Doctoral Program in Pharmacy, Faculty of Pharmacy, Padjadjaran University, Sumedang 45363, West Java, Indonesia.
Faculty of Pharmacy, Bhakti Kencana University, Bandung 40614, West Java, Indonesia.
Med Sci (Basel). 2023 Aug 15;11(3):50. doi: 10.3390/medsci11030050.
Type 2 diabetes mellitus (T2DM) is the world's most common metabolic disease. The development of T2DM is mainly caused by a combination of two factors: the failure of insulin secretion by the pancreatic β-cells and the inability of insulin-sensitive tissues to respond to insulin (insulin resistance); therefore, the disease is indicated by a chronic increase in blood glucose.

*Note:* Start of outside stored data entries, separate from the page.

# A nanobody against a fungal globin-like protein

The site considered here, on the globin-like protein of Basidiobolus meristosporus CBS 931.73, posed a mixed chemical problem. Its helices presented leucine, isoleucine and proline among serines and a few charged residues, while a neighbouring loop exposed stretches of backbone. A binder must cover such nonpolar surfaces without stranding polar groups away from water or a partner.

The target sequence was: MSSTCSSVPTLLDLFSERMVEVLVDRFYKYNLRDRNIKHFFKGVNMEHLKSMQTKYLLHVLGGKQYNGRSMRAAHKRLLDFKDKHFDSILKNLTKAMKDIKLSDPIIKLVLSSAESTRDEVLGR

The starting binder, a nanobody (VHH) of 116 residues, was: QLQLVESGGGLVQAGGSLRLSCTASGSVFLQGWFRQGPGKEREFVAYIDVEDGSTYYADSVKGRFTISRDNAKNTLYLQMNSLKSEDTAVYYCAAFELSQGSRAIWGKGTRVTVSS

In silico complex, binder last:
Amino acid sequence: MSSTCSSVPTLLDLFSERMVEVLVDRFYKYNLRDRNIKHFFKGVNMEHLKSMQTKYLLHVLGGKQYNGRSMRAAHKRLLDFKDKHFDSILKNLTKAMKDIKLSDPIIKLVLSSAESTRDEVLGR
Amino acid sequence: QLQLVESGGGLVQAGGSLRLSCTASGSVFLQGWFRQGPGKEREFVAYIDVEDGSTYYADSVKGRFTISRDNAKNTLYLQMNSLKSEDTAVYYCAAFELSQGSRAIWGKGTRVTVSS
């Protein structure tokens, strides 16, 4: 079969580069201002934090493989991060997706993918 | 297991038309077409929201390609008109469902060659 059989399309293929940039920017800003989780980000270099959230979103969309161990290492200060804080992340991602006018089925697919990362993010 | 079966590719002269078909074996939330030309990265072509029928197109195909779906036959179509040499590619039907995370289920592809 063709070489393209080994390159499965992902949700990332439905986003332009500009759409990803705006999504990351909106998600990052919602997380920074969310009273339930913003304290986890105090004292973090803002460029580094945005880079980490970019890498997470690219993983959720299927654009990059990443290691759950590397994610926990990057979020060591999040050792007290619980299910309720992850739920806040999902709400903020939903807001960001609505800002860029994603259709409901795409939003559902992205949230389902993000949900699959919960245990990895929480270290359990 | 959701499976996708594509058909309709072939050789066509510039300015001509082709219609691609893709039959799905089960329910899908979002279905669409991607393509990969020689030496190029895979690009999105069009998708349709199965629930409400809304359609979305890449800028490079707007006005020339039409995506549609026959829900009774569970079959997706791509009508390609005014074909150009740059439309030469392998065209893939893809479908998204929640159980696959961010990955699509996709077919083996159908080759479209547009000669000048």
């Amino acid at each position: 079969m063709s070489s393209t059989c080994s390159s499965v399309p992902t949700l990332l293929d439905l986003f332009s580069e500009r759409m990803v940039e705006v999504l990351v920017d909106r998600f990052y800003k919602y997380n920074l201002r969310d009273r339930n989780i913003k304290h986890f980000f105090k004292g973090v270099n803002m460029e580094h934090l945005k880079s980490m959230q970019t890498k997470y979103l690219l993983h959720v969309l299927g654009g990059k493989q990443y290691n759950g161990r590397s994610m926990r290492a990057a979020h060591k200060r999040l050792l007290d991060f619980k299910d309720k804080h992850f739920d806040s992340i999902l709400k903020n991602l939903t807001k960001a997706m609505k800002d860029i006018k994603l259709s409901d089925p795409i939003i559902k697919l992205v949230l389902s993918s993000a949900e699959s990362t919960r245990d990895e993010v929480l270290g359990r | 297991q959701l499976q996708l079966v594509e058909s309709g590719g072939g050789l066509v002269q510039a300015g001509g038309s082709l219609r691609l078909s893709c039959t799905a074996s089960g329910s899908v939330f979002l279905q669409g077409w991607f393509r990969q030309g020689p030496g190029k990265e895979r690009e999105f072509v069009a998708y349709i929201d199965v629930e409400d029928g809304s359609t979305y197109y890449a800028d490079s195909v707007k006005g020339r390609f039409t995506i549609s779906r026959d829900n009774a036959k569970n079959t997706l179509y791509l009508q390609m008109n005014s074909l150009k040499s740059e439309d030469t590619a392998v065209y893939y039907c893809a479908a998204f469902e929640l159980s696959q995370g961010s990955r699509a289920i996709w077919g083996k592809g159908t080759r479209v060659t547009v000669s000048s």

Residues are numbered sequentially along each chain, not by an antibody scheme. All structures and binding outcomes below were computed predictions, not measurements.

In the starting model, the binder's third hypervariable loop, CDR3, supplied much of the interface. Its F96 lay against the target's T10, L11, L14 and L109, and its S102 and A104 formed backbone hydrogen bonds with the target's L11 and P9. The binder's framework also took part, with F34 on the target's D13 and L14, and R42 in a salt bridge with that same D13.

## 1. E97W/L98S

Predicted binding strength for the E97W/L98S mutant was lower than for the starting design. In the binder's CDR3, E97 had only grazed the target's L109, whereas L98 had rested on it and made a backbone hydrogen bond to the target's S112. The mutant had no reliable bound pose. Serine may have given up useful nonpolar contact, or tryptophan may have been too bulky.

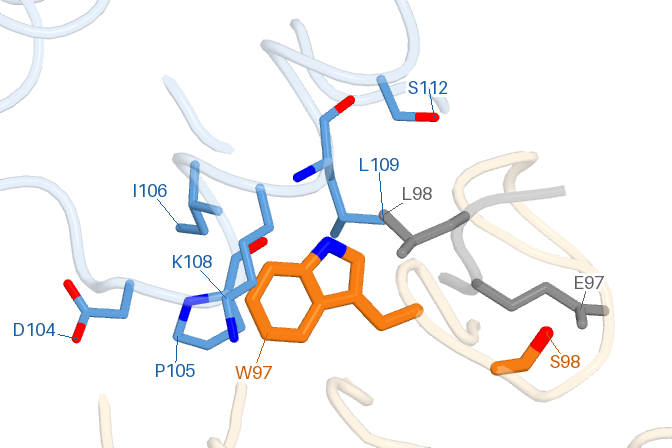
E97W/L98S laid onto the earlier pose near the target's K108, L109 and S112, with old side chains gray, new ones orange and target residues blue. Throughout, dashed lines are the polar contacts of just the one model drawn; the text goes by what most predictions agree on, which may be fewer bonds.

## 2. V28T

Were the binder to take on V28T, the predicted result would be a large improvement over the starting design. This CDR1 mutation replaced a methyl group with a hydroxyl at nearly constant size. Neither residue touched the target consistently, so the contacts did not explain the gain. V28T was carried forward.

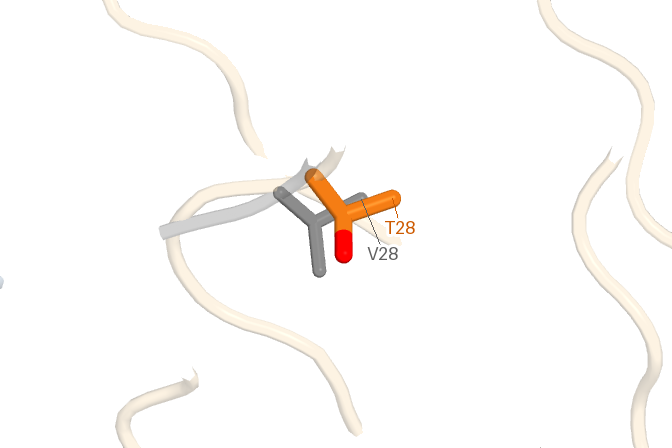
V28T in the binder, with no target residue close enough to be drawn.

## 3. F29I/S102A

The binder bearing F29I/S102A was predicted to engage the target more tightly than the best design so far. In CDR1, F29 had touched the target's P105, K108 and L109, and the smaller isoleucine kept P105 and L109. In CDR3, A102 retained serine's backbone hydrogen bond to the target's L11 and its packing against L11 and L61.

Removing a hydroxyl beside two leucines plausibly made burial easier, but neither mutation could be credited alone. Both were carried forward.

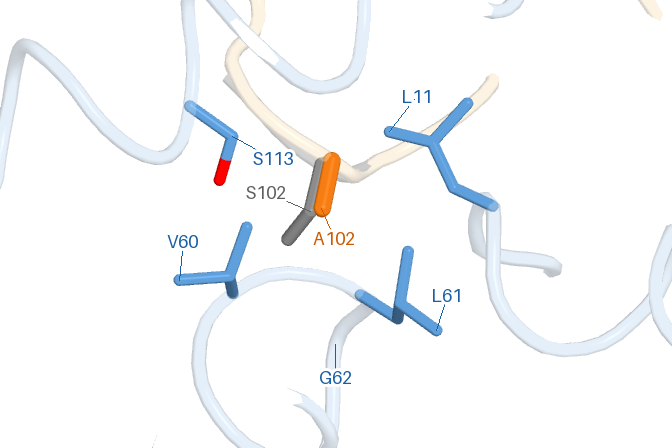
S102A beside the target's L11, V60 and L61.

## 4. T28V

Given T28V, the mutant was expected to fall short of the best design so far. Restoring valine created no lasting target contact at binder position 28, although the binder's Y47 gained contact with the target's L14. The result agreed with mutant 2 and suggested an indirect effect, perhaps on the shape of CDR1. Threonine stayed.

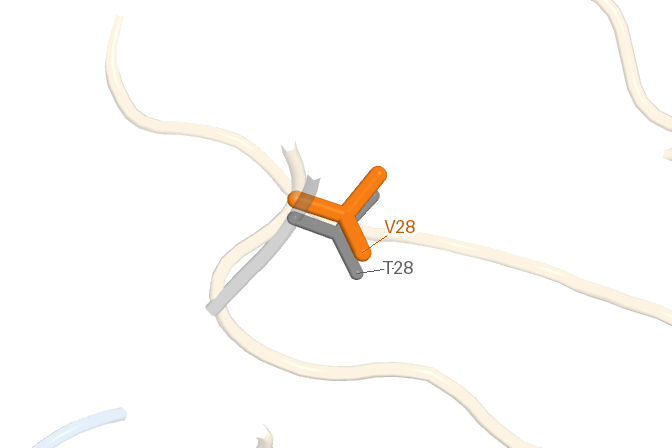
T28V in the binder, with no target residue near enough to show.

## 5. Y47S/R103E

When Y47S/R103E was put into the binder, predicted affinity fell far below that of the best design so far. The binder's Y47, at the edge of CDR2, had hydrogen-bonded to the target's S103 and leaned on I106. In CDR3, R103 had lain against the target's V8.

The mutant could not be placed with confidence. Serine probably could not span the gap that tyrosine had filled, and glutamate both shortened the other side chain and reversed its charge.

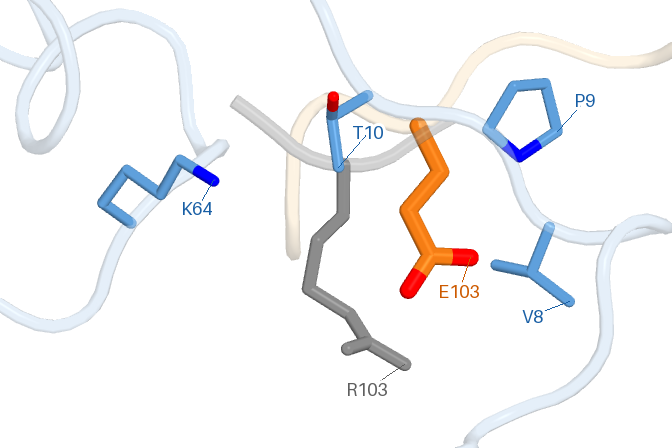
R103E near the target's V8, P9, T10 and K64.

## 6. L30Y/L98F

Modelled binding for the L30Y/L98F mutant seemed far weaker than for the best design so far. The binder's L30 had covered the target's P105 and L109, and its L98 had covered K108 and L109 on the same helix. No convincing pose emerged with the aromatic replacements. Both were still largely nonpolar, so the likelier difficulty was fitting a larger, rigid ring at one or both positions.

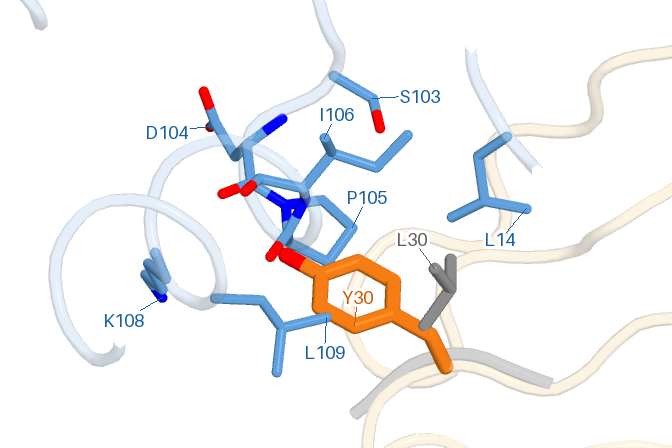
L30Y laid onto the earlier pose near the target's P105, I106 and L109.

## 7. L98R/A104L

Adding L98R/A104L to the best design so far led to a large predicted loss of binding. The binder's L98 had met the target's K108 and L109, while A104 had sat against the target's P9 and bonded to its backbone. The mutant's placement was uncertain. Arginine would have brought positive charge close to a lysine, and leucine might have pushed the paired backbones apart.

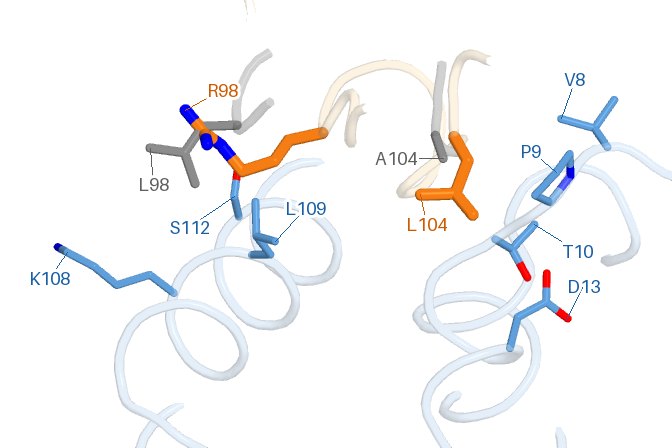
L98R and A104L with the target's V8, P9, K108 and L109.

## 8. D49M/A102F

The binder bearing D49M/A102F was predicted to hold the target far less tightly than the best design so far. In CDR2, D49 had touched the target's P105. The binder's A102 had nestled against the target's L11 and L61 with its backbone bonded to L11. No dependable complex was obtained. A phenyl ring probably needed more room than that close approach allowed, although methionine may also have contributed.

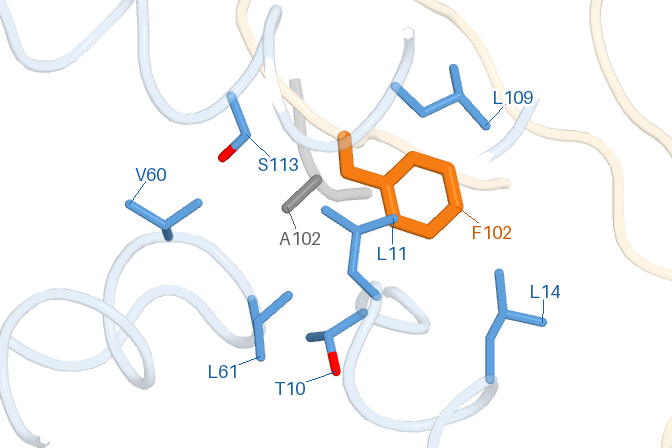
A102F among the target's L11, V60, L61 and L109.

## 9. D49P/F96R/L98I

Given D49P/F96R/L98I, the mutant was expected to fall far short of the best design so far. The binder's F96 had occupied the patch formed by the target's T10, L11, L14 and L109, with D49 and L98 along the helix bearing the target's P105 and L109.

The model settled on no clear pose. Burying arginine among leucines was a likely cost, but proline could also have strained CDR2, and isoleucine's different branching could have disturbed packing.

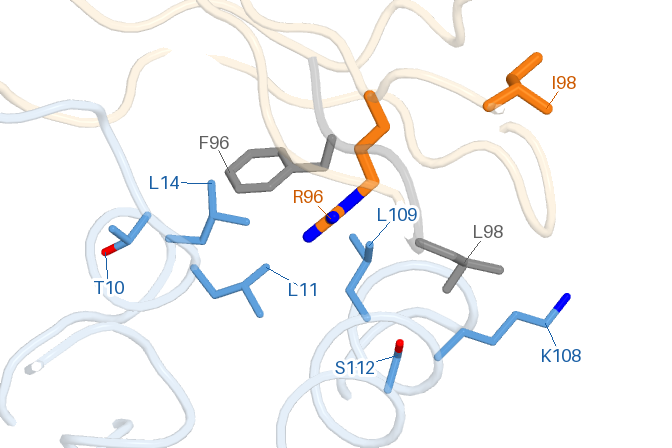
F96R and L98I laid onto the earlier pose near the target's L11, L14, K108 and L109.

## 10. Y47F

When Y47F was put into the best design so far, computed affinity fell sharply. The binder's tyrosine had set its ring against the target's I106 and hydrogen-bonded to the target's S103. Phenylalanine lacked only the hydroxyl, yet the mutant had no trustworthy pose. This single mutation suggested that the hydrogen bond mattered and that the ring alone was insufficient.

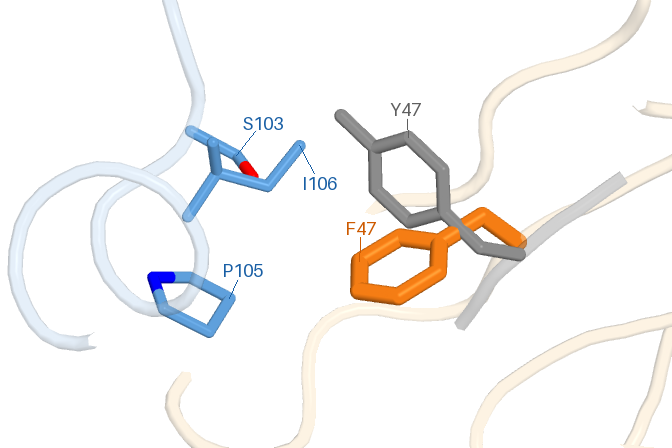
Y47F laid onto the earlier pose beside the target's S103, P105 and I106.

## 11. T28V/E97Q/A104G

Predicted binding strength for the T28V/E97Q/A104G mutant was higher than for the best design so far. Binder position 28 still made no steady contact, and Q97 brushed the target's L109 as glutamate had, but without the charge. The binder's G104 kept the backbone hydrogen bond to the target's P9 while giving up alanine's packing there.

T2DM patients can be treated with mono- or combined therapy using oral antidiabetic drugs and insulin-replaced agents; however, the medication often leads to various discomforts, such as abdominal pain, diarrhea or constipation, nausea and vomiting, and hypersensitivity reactions. A biguanide drug, metformin, has been used as a first-line drug to reduce blood sugar levels. Sulfonylureas work by blocking the ATP-sensitive potassium channel, directly inducing the release of insulin from pancreatic β-cells and thus decreasing blood glucose concentrations. However, the risk of the failure of sulfonylurea as a monotherapy agent is greater than that of metformin or rosiglitazone (a thiazolidinedione drug). Sulfonylureas are used as the first-line drug of choice for DM patients who cannot tolerate metformin therapy. Other antidiabetic drugs, thiazolidinediones, work by activating the peroxisome proliferator-activated receptor gamma (PPARγ), decreasing the IR level, and increasing the response of β-cells towards the glucose level. However, thiazolidines may increase the risk of cardiovascular disease, weight gain, water retention, and edema. This review article aims to discuss case reports on the use of metformin, sulfonylureas, and thiazolidinediones in DM patients. The literature search was conducted on the PubMed database using the keywords 'metformin OR sulfonylureas OR thiazolidinediones AND case reports', filtered to 'free full text', 'case reports', and '10 years publication date'. In some patients, metformin may affect sleep quality and, in rare cases, leads to the occurrence of lactate acidosis; thus, patients taking this drug should be monitored for their kidney status, plasma pH, and plasma metformin level. Sulfonylureas and TZDs may cause a higher risk of hypoglycemia and weight gain or edema due to fluid retention. TZDs may be associated with risks of cardiovascular events in patients with concomitant T2DM and chronic obstructive pulmonary disease. Therefore, patients taking these drugs should be closely monitored for adverse effects.
2 型糖尿病(T2DM)是世界上最常见的代谢疾病。T2DM 的发展主要是由两个因素共同作用引起的:胰腺β细胞胰岛素分泌衰竭和胰岛素敏感组织对胰岛素的反应能力下降(胰岛素抵抗);因此,疾病表现为慢性血糖升高。T2DM 患者可以通过使用口服降糖药和胰岛素替代剂的单药或联合治疗进行治疗;然而,药物治疗常常会导致各种不适,如腹痛、腹泻或便秘、恶心和呕吐以及过敏反应。二甲双胍类药物二甲双胍已被用作降低血糖水平的一线药物。磺酰脲类药物通过阻断 ATP 敏感性钾通道,直接诱导胰腺β细胞释放胰岛素,从而降低血糖浓度。然而,磺酰脲类药物作为单一疗法的失败风险大于二甲双胍或罗格列酮(噻唑烷二酮类药物)。磺酰脲类药物被用作不能耐受二甲双胍治疗的 DM 患者的一线首选药物。其他降糖药物,噻唑烷二酮类,通过激活过氧化物酶体增殖物激活受体γ(PPARγ)起作用,降低 IR 水平,并增加β细胞对葡萄糖水平的反应。然而,噻唑烷二酮类药物可能会增加心血管疾病、体重增加、水潴留和水肿的风险。本文旨在讨论二甲双胍、磺酰脲类药物和噻唑烷二酮类药物在 DM 患者中的应用的病例报告。文献检索在 PubMed 数据库中进行,使用的关键词是“metformin OR sulfonylureas OR thiazolidinediones AND case reports”,筛选条件为“free full text”、“case reports”和“10 年出版日期”。在一些患者中,二甲双胍可能会影响睡眠质量,在极少数情况下会导致乳酸性酸中毒的发生;因此,服用这种药物的患者应监测其肾脏状况、血浆 pH 值和血浆二甲双胍水平。磺酰脲类药物和 TZDs 可能会因液体潴留而导致低血糖和体重增加或水肿的风险增加。TZDs 可能与同时患有 T2DM 和慢性阻塞性肺疾病的患者的心血管事件风险相关。因此,服用这些药物的患者应密切监测不良反应。